The Rust compiler, combined with Cargo, Rust's package manager, provides tools for auditing dependencies for known vulnerabilities. This is crucial for maintaining the security of Rust applications, given the extensive use of external crates.

cargo audit

  • DEMO: Run run.sh audit in DEMO The cargo audit command checks your Cargo.lock file against the RustSec Advisory Database to find vulnerable package versions, helping you keep dependencies up-to-date and secure.
# Install
cargo install cargo-audit --features=fix
# Run
cargo audit
cargo audit fix

cargo auditable

  • DEMO: Run run.sh auditable in DEMO cargo auditable - is a Rust tool that enhances security by embedding dependency information directly into compiled binaries. This allows for auditing Rust binaries for known vulnerabilities without needing the original source code or Cargo.lock file. By including auditable as a dependency in your Cargo.toml, the compilation process automatically incorporates a summary of all project dependencies into the resulting binary. This works by embedding data about the dependency tree in JSON format into a dedicated linker section of the compiled executable (.dep-v0). Linux, Windows and Mac OS are officially supported.
# Install
cargo install cargo-auditable
# Build your project with dependency lists embedded in the binaries
cargo auditable build --release
# Scan the binary for vulnerabilities
cargo audit bin target/release/car_project

# Check for the `dep-v0` section
readelf -S target/release/car_project
readelf -p .dep-v0 target/release/car_project
# Decompress zlib section content
objdump -s -j .dep-v0 target/release/car_project | grep '^ ' | cut -c7-42 | xxd -r -p | python3 -c "import sys, zlib; sys.stdout.buffer.write(zlib.decompress(sys.stdin.buffer.read()))"

Compiler

Sanitizers

  • DEMO: Run run.sh in DEMO Rust compiler supports use of one of following sanitizers:

  • AddressSanitizer: A memory error detector. It can detect the following types of bugs:

    • Out of bound accesses to heap, stack and globals
    • Use after free
    • Use after return (runtime flag ASAN_OPTIONS=detect_stack_use_after_return=1)
    • Use after scope
    • Double-free, invalid free
    • Memory leaks

  • ControlFlowIntegrity (CFI): LLVM's Control Flow Integrity provides forward-edge control flow protection, preventing unauthorized code paths from being executed.

  • HWAddressSanitizer: Similar to AddressSanitizer, this tool uses partial hardware assistance for detecting memory errors.
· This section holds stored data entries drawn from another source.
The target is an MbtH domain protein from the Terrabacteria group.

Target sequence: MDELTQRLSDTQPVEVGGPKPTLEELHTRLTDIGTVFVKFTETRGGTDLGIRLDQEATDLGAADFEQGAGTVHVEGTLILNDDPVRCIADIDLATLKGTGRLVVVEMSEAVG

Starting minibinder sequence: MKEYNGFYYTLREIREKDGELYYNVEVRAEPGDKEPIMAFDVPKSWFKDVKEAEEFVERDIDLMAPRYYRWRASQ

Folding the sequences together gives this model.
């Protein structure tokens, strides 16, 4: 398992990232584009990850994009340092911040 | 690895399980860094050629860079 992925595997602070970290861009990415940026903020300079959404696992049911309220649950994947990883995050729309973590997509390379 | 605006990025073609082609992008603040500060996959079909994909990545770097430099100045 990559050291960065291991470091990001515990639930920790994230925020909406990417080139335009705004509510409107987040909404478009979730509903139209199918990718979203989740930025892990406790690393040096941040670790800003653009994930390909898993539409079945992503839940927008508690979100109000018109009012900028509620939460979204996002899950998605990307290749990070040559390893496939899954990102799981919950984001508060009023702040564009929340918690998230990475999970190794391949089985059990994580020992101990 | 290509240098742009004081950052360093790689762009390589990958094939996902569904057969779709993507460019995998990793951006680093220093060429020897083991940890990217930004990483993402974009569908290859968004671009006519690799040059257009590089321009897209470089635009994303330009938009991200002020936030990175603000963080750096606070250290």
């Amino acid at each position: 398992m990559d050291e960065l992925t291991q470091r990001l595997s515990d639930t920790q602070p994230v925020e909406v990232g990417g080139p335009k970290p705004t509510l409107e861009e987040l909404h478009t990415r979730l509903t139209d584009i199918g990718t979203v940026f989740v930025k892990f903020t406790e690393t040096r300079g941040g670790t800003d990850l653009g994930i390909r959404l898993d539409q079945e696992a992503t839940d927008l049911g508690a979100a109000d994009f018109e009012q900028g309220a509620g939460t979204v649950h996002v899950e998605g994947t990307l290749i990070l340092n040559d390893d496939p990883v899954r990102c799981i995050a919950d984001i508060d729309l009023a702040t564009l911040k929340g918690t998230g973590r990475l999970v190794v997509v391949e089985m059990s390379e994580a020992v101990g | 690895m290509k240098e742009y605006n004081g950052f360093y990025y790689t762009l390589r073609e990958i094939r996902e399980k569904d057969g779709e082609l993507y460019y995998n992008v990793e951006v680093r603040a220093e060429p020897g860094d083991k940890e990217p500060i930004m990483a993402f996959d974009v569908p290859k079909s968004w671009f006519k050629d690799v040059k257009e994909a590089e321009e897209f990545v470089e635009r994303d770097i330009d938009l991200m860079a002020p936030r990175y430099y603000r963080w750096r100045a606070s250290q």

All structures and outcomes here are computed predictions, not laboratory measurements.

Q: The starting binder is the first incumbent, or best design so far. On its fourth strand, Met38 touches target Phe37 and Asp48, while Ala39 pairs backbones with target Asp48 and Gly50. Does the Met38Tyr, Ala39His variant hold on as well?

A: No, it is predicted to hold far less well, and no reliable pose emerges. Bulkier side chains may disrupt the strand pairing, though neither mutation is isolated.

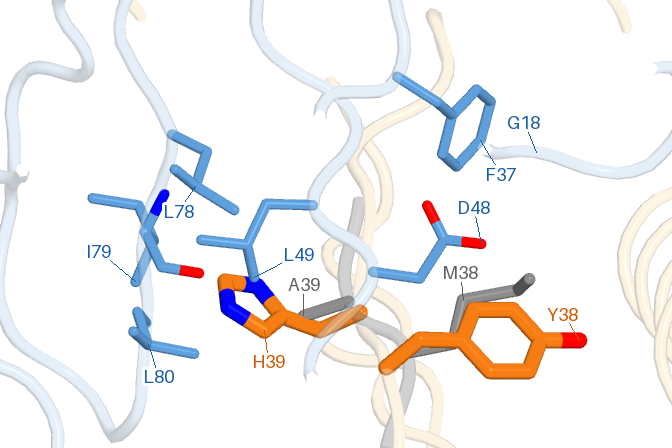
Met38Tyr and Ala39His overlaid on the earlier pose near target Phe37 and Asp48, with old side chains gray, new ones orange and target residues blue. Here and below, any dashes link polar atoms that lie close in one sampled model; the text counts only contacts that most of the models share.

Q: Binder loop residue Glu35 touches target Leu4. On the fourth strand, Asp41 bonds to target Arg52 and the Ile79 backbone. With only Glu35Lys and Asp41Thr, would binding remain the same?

It's particularly useful for catching complex memory corruption bugs with minimal overhead.

  • KernelControlFlowIntegrity (KCFI): An extension of LLVM's Control Flow Integrity aimed at operating system kernels, providing robust forward-edge control flow protection at the kernel level.

  • LeakSanitizer: A runtime memory leak detector that helps identify and report memory leaks in applications, facilitating easier memory management debugging.

  • MemorySanitizer: Specialized in detecting uninitialized memory reads, this tool helps prevent undefined behaviors arising from the use of uninitialized memory.

  • MemTagSanitizer: Leveraging the Armv8.5-A Memory Tagging Extension, this tool offers fast and efficient detection of memory errors, enhancing application security with hardware support.

  • SafeStack: Implements backward-edge control flow protection by segregating the application's stack into safe and unsafe regions, thus protecting against stack-based attacks.

  • ShadowCallStack: Provides backward-edge control flow protection on aarch64 architectures by maintaining a separate, secure call stack, further mitigating the risk of return-oriented programming (ROP) attacks.

  • ThreadSanitizer: A data race detector that quickly identifies threading issues in applications, promoting safer concurrent programming practices.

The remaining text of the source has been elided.